- TASK PROMPT -
Reproduce word for word, from the entries below, the line with "H46W and L50N among", the line with "E70D with target K33 and Q77.", and every line between them, and nothing more.

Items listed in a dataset
---*---
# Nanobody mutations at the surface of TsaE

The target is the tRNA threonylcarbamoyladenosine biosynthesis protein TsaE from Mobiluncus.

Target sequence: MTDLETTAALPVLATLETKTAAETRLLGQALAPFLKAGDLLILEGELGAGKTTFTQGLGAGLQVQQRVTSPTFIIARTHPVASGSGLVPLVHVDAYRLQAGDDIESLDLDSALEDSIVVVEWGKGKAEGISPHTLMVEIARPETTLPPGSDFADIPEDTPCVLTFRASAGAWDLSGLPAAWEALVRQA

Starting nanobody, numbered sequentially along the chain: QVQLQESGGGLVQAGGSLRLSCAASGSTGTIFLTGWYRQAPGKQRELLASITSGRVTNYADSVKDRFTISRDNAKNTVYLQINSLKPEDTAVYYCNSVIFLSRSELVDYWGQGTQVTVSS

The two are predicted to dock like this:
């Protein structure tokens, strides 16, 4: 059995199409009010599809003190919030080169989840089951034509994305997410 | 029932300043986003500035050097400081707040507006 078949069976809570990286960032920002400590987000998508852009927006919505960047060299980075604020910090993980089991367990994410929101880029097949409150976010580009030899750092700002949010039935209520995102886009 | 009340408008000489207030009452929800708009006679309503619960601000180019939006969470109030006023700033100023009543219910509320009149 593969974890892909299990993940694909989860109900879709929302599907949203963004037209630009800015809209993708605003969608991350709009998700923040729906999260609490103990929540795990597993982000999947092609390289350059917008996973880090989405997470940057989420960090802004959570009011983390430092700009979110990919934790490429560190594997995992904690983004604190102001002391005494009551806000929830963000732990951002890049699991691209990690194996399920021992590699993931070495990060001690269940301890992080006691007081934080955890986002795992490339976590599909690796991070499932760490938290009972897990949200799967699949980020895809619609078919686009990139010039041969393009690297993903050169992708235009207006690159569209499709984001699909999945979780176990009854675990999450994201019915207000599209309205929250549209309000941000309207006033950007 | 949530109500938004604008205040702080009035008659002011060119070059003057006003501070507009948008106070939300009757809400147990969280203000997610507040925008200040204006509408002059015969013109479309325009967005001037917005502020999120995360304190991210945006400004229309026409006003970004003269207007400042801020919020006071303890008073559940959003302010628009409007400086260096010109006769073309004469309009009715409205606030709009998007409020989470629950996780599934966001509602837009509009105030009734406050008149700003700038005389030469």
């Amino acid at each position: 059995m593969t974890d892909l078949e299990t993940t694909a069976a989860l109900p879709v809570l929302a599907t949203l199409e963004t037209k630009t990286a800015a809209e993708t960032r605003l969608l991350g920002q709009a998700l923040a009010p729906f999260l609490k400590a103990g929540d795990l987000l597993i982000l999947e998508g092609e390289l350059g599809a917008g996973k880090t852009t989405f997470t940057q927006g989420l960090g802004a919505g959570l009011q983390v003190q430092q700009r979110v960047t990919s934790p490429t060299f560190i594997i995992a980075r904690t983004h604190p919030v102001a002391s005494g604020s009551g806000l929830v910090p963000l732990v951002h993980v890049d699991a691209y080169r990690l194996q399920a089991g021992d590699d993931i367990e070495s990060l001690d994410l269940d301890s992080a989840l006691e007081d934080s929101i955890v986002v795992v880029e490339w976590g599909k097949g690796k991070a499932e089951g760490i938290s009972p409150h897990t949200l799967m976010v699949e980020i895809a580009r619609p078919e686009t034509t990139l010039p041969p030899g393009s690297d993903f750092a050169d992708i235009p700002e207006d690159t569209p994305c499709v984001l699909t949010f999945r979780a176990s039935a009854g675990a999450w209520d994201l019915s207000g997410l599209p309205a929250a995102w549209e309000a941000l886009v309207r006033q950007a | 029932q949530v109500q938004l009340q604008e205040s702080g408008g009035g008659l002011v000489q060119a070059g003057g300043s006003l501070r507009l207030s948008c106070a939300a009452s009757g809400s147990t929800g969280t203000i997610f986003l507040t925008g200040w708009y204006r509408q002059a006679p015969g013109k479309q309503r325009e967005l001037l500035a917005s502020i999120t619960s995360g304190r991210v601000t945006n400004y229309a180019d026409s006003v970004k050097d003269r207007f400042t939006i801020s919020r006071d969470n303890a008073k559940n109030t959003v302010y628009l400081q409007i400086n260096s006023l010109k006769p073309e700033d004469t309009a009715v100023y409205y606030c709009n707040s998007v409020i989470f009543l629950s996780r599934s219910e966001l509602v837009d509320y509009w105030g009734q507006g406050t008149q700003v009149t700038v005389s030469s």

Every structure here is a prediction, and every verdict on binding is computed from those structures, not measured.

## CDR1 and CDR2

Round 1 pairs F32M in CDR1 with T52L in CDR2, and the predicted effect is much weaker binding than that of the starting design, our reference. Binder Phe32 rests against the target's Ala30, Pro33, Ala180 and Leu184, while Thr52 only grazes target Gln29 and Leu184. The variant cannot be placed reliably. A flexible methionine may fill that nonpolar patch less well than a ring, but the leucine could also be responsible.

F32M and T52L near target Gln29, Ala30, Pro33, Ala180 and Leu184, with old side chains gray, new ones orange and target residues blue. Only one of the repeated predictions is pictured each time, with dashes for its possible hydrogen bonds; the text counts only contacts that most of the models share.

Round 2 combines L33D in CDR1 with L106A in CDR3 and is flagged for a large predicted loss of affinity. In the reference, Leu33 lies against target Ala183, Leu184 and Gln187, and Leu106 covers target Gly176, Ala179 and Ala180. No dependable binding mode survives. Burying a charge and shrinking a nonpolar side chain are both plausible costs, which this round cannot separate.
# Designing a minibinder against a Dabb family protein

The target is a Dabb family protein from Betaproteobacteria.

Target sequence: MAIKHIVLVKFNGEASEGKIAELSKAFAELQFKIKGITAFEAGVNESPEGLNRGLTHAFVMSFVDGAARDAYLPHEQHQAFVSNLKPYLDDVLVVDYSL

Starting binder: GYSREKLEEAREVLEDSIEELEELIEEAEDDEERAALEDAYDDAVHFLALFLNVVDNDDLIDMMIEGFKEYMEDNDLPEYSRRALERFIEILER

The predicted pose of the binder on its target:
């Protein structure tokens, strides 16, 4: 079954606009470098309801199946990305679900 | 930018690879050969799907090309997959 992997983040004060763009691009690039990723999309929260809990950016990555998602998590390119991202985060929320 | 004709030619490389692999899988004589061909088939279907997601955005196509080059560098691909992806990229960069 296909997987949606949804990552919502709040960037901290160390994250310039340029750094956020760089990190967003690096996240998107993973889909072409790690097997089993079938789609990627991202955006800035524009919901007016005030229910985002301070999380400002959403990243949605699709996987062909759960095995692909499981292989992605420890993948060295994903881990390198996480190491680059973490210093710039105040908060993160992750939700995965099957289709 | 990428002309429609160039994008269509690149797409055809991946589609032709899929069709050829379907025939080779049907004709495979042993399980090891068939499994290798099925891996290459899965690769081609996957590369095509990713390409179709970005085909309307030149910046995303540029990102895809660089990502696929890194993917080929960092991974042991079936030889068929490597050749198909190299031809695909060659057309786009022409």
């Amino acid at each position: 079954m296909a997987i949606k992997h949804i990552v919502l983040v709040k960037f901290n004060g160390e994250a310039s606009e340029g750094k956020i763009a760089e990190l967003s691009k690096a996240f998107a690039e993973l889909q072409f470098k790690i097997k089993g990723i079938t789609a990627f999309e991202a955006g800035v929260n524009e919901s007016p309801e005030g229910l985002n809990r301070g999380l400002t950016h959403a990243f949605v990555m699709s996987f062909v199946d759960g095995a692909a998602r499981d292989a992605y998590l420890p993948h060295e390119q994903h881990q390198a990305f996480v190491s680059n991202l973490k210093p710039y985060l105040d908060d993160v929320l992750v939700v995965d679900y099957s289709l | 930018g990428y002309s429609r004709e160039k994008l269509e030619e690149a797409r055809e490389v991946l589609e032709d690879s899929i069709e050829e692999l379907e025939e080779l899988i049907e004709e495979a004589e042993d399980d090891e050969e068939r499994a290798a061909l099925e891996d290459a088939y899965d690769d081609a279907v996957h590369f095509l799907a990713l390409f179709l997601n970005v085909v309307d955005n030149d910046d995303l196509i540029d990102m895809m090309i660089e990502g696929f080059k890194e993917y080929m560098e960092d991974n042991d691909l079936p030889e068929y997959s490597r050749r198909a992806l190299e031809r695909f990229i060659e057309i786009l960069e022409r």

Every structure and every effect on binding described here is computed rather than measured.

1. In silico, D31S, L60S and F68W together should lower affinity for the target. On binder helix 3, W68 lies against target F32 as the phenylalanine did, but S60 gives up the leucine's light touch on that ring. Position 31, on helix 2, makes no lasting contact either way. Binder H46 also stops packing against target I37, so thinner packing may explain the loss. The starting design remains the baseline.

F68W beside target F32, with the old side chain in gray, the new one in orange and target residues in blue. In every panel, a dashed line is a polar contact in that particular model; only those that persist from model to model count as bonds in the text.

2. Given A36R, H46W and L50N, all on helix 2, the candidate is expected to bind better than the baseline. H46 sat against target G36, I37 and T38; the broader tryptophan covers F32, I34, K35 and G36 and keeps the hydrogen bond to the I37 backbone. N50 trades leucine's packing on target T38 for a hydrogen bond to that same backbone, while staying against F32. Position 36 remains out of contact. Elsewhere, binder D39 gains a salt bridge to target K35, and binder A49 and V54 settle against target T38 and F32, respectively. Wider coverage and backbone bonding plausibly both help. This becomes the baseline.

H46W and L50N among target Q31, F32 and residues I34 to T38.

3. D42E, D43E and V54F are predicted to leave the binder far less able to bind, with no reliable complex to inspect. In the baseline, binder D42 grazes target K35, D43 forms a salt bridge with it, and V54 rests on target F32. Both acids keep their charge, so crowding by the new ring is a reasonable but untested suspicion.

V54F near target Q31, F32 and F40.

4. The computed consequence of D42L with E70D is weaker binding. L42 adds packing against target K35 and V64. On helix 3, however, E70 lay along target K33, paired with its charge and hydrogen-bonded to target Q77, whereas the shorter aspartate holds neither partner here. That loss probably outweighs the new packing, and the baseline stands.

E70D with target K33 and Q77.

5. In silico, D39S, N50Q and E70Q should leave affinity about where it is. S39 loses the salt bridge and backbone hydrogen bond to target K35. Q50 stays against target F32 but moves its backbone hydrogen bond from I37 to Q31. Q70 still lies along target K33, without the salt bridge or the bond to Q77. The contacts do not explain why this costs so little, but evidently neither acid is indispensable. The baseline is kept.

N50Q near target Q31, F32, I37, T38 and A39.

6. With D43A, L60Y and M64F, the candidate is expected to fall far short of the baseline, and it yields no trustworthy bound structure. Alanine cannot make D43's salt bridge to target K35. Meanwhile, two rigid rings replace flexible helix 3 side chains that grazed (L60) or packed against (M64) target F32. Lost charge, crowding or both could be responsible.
---*---
- TASK RESPONSE -
H46W and L50N among target Q31, F32 and residues I34 to T38.

3. D42E, D43E and V54F are predicted to leave the binder far less able to bind, with no reliable complex to inspect. In the baseline, binder D42 grazes target K35, D43 forms a salt bridge with it, and V54 rests on target F32. Both acids keep their charge, so crowding by the new ring is a reasonable but untested suspicion.

V54F near target Q31, F32 and F40.

4. The computed consequence of D42L with E70D is weaker binding. L42 adds packing against target K35 and V64. On helix 3, however, E70 lay along target K33, paired with its charge and hydrogen-bonded to target Q77, whereas the shorter aspartate holds neither partner here. That loss probably outweighs the new packing, and the baseline stands.

E70D with target K33 and Q77.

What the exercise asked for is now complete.